_Supplied records_.
__________
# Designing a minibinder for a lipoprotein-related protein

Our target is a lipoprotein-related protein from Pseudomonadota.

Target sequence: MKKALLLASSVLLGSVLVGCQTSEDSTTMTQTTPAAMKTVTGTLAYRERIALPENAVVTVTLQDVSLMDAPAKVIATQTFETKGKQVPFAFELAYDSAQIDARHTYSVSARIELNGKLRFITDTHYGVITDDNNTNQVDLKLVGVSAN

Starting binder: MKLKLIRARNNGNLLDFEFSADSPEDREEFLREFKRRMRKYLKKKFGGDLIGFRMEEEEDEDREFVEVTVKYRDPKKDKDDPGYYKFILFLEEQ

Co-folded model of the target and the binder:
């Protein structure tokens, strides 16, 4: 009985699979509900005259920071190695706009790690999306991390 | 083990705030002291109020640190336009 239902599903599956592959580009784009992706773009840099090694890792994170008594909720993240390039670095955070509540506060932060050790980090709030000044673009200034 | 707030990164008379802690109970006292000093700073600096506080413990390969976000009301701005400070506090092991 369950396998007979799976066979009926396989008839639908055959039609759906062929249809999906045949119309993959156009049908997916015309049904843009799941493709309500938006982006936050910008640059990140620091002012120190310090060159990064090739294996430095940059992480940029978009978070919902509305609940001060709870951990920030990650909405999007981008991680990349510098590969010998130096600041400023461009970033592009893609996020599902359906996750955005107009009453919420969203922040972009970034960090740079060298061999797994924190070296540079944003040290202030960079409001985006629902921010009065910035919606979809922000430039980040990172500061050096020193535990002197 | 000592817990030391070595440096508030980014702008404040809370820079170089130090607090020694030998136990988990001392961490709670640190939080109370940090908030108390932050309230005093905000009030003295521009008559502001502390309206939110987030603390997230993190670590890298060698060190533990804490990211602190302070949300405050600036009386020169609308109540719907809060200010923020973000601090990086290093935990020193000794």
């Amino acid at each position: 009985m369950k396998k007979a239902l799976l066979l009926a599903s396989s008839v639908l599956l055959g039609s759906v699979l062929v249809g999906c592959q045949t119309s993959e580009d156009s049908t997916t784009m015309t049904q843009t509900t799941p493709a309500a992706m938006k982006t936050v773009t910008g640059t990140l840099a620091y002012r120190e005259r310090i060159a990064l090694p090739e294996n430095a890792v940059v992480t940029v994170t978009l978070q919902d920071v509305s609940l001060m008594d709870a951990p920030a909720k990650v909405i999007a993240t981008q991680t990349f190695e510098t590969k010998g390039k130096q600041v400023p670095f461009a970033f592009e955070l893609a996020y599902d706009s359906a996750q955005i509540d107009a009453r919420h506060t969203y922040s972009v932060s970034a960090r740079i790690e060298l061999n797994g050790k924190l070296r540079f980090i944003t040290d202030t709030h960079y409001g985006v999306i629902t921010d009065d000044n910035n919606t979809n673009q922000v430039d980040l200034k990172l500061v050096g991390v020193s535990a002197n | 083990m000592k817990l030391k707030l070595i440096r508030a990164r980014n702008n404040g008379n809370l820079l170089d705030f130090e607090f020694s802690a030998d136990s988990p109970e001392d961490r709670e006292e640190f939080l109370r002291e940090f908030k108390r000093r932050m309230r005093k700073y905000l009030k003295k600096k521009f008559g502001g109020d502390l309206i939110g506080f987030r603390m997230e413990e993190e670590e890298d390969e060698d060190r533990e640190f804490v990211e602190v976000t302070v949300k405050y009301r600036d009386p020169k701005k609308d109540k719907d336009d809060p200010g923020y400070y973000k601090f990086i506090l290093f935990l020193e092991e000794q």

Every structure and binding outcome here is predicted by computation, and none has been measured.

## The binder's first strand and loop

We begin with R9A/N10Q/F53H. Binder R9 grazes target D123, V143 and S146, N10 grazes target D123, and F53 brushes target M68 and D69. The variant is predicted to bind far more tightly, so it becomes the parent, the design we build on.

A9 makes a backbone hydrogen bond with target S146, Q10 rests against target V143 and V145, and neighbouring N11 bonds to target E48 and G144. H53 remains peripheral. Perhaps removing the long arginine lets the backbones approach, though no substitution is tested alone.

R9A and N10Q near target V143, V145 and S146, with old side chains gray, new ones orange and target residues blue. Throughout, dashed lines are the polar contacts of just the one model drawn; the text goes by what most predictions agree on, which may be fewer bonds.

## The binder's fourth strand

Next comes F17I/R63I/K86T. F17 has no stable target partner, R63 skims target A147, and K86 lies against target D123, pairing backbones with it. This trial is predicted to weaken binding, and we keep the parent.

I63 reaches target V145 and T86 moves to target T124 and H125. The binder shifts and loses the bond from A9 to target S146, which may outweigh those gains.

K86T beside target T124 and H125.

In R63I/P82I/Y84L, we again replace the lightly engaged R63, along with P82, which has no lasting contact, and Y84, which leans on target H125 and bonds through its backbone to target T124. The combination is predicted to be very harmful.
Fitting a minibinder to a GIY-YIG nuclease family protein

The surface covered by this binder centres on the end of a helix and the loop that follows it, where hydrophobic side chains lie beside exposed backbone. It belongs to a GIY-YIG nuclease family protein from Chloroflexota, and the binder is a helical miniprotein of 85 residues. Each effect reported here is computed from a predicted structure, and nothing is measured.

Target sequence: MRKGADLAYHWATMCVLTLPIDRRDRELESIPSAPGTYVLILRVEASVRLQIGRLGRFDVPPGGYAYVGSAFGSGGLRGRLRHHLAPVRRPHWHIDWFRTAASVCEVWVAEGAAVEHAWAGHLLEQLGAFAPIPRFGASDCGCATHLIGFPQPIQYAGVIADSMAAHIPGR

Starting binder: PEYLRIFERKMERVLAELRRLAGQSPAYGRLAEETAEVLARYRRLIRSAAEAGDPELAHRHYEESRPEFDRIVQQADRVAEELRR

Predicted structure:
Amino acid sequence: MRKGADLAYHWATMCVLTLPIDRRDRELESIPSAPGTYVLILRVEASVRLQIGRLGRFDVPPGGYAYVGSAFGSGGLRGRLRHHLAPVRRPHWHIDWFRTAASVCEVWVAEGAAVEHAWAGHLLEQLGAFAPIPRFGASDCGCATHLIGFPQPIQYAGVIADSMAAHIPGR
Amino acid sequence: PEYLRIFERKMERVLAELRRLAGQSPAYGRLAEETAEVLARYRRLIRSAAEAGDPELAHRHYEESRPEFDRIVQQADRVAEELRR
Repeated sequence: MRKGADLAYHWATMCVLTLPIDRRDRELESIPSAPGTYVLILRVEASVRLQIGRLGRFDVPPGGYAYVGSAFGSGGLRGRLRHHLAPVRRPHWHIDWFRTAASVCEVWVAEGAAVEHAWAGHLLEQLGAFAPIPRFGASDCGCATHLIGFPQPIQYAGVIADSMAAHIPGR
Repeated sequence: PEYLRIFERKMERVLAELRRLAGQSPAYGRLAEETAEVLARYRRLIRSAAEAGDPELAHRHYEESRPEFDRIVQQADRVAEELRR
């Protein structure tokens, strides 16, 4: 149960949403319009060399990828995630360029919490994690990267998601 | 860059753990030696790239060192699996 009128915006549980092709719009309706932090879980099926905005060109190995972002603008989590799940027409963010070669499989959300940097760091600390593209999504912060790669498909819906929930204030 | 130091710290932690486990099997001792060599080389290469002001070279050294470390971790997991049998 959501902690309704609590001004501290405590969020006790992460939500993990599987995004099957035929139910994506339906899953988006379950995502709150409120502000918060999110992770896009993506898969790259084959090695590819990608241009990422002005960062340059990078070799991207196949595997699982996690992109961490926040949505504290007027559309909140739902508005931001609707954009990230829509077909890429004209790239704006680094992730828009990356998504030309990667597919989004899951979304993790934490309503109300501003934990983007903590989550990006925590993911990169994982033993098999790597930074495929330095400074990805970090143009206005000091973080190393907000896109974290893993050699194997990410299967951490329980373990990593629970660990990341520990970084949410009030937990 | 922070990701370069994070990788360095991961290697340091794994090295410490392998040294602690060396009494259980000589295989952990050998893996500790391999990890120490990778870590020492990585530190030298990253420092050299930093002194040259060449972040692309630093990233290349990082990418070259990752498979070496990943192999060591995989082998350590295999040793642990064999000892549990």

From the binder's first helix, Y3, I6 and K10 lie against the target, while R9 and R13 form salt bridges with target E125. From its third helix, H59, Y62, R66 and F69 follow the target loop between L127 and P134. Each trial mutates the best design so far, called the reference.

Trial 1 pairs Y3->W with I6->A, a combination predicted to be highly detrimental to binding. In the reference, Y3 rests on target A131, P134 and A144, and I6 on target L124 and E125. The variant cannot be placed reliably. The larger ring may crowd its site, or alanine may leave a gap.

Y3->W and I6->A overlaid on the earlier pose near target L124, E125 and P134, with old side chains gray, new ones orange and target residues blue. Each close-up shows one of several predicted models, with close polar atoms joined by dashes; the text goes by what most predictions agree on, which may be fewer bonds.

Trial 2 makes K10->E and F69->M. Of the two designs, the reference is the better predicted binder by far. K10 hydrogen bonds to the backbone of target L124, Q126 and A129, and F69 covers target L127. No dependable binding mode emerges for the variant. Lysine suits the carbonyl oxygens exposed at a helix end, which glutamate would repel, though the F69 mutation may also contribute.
__________
_Task statement_. Copy out every line of the data that includes the word "here".

_Written reply_.
Every structure and binding outcome here is predicted by computation, and none has been measured.
The surface covered by this binder centres on the end of a helix and the loop that follows it, where hydrophobic side chains lie beside exposed backbone. It belongs to a GIY-YIG nuclease family protein from Chloroflexota, and the binder is a helical miniprotein of 85 residues. Each effect reported here is computed from a predicted structure, and nothing is measured.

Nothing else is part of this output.